Ele sorriu. Falar com peões de obra é completamente diferente do que falar num escritório, ou falar com funcionários ou em reuniões. A linguagem, a velocidade, o tom e a lógica precisam ser outras.
- Mauá, essa porta está no lugar errado. Temos que deslocar meio metro para o lado direito.
O rapaz olhou com cara de nada.
- Entendeu?
- Não senhor.
- Está vendo esta porta aqui, Mauá?
O pedreiro olhou o vão e franziu o olho com força.
- Bom, esquece. Fala pro Sabino que eu vim aqui e que.
Era melhor desistir, aquela conversa seria longa. Mas ao mesmo tempo lembrou que a obra não tinha telefone e o seu Sabino nunca atendia o celular dele. Era melhor resolver ali mesmo.
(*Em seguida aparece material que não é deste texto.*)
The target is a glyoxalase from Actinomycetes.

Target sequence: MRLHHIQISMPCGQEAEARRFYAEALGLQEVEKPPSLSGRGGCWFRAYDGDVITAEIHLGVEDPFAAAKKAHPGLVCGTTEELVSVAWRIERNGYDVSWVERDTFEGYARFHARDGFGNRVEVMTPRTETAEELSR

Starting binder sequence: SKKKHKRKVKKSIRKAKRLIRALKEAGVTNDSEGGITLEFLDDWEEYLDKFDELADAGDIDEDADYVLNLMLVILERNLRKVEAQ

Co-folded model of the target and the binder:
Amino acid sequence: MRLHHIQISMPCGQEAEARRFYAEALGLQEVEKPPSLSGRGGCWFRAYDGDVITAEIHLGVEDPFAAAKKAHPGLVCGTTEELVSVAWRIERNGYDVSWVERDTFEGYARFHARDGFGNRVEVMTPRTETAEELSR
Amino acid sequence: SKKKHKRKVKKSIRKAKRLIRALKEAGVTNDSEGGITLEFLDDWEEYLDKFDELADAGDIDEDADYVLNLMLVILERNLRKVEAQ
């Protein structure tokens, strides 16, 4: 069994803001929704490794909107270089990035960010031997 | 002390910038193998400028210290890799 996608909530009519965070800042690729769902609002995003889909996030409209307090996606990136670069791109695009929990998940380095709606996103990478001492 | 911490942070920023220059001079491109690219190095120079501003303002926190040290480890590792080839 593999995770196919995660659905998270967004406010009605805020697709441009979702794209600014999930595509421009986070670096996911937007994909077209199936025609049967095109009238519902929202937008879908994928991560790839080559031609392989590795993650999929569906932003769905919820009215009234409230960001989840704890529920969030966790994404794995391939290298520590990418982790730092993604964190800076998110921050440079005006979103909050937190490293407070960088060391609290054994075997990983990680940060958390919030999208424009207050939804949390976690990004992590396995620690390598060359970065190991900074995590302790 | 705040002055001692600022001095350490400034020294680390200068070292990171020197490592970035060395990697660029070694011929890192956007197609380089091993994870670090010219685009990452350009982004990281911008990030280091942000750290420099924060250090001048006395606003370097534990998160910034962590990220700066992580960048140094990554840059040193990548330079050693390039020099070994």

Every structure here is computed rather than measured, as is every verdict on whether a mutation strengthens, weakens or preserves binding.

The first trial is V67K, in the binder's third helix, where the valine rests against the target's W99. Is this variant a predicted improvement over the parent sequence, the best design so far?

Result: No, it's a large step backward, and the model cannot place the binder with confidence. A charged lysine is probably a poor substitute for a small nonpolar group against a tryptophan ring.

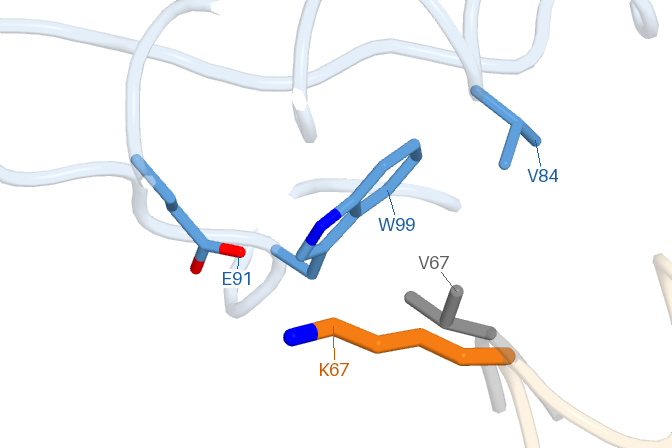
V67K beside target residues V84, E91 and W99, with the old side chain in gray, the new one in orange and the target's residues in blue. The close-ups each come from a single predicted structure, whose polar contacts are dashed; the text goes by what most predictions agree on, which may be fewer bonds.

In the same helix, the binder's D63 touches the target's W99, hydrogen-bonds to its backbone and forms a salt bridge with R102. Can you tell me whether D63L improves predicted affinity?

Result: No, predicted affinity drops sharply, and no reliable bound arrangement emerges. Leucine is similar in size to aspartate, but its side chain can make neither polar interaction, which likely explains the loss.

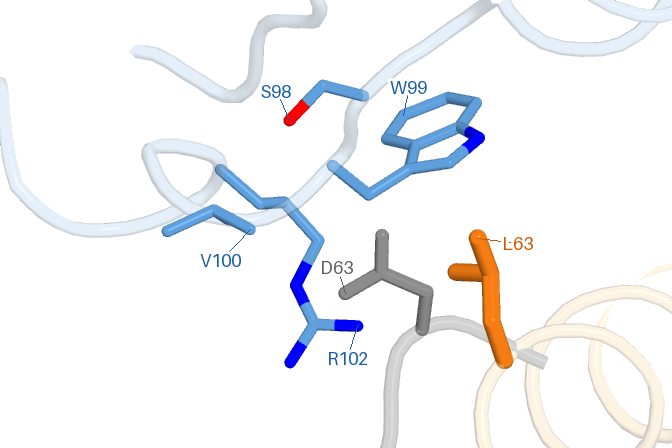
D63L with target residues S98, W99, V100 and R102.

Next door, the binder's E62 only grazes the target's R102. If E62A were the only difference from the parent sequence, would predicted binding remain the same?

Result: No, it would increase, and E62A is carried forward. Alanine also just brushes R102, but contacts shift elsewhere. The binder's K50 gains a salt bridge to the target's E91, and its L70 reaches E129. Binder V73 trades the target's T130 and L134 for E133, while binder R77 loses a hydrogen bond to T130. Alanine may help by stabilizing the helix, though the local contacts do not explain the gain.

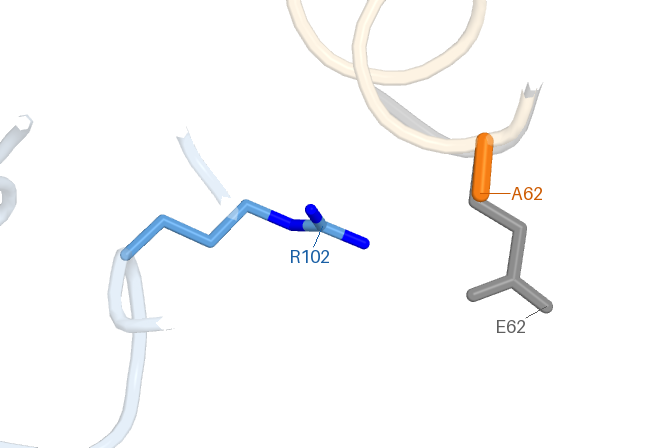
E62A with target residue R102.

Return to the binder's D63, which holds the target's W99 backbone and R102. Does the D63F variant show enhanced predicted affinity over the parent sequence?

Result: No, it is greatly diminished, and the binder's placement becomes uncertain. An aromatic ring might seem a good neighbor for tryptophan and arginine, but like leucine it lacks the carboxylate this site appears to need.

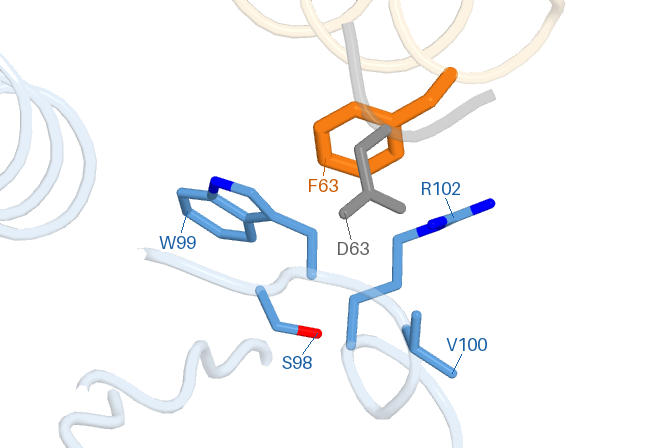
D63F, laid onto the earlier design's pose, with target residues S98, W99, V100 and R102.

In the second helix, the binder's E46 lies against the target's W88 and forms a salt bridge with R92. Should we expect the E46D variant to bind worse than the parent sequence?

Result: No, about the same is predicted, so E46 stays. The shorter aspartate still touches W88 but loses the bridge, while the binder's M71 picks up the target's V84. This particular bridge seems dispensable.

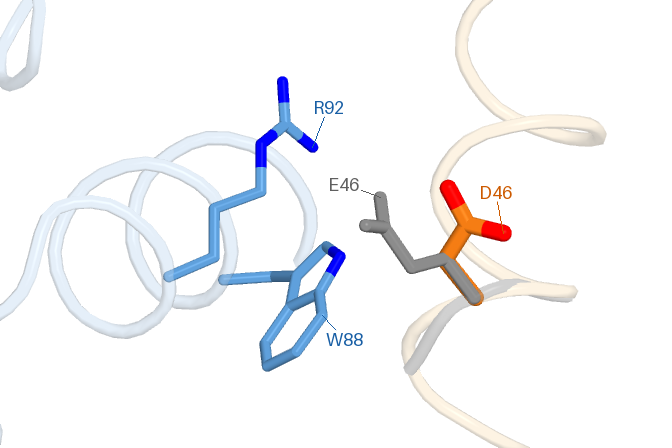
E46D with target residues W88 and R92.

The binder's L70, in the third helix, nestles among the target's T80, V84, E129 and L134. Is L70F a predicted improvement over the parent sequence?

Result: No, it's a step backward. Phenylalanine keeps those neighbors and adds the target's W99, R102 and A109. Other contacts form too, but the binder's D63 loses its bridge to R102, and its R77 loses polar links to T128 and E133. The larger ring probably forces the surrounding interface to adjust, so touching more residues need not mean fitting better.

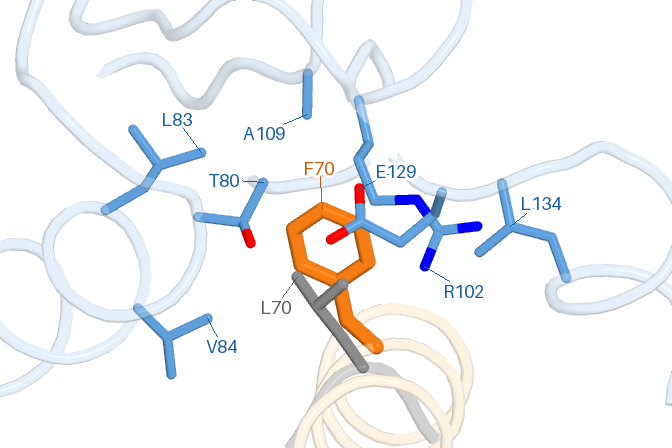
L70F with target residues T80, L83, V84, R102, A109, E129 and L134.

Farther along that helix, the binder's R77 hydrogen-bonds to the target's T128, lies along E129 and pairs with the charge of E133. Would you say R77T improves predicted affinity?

- Não, peraí. Vamos resolver agora mesmo. Olha, fala para o Sabino que essa porta tem que sair daqui - ele falou alto e resolvido.
- Sair daqui? – perguntou o servente, como se aquilo fosse o maior absurdo do mundo. Era como se a porta estivesse sendo mandada para a lua.
- É, sair daqui! Esta porta – e ele mostrou a porta com o dedo - deve sair daqui e deve ir meio metro para o lado direito!
- Lado direito?
- Direito, esquerdo. - ele mostrou com o dedo - ela vem pra cá, este que é o lado direito.
Os olhos do servente se iluminaram.
- Ah, entendi, é para mexer na porta – concluiu, com uma risada gostosa.
- Isso. E você vai colocar a porta meio metro para cá. Tá entendido?
Ele coçou a cabeça. Óbvio que não estava nada entendido.
- Mauá, você sabe quanto é... meio metro?
- Sei, é cinqüenta.
- Isso.
- Mas como cinqüenta se a porta tem mais que cinqüenta? – ele arriscou.
O arquiteto suspirou baixinho. Era desesperador.
- É, você tem toda razão. A porta tem mais que cinqüenta. Mas esquece o tamanho dela e pensa que ela vai andar, andar – e o arquiteto começou a andar pelo corredor batendo os pés no chão - ... andar cinqüenta para cá! Ei. Você tem trena?
Ele mediu meio metro na parede e rabiscou com um pedaço de tijolo.
- Olha. A porta vai ficar aqui. Aqui começa e aqui acaba. Este batente aqui vem para cá e este outro para cá - concluiu, acabando o desenho no chão e nas paredes.
- Ah, entendi – respondeu o Mauá com um sorriso no rosto.
- Você fala isso para ele? – perguntou o arquiteto, suspirando.
- Para quem?
- Para o seu Sabino, quando ele voltar.
- Ah, mas o seu Sabino não volta mais hoje não senhor.
- Bom, tudo bem. Você fala amanhã?
- Amanhã eu não estou aqui mais não senhor. Vou para outra obra.
O arquiteto balançou a cabeça, irritado.
- Então obrigada aí, ô Mauá.
- De nada não senhor.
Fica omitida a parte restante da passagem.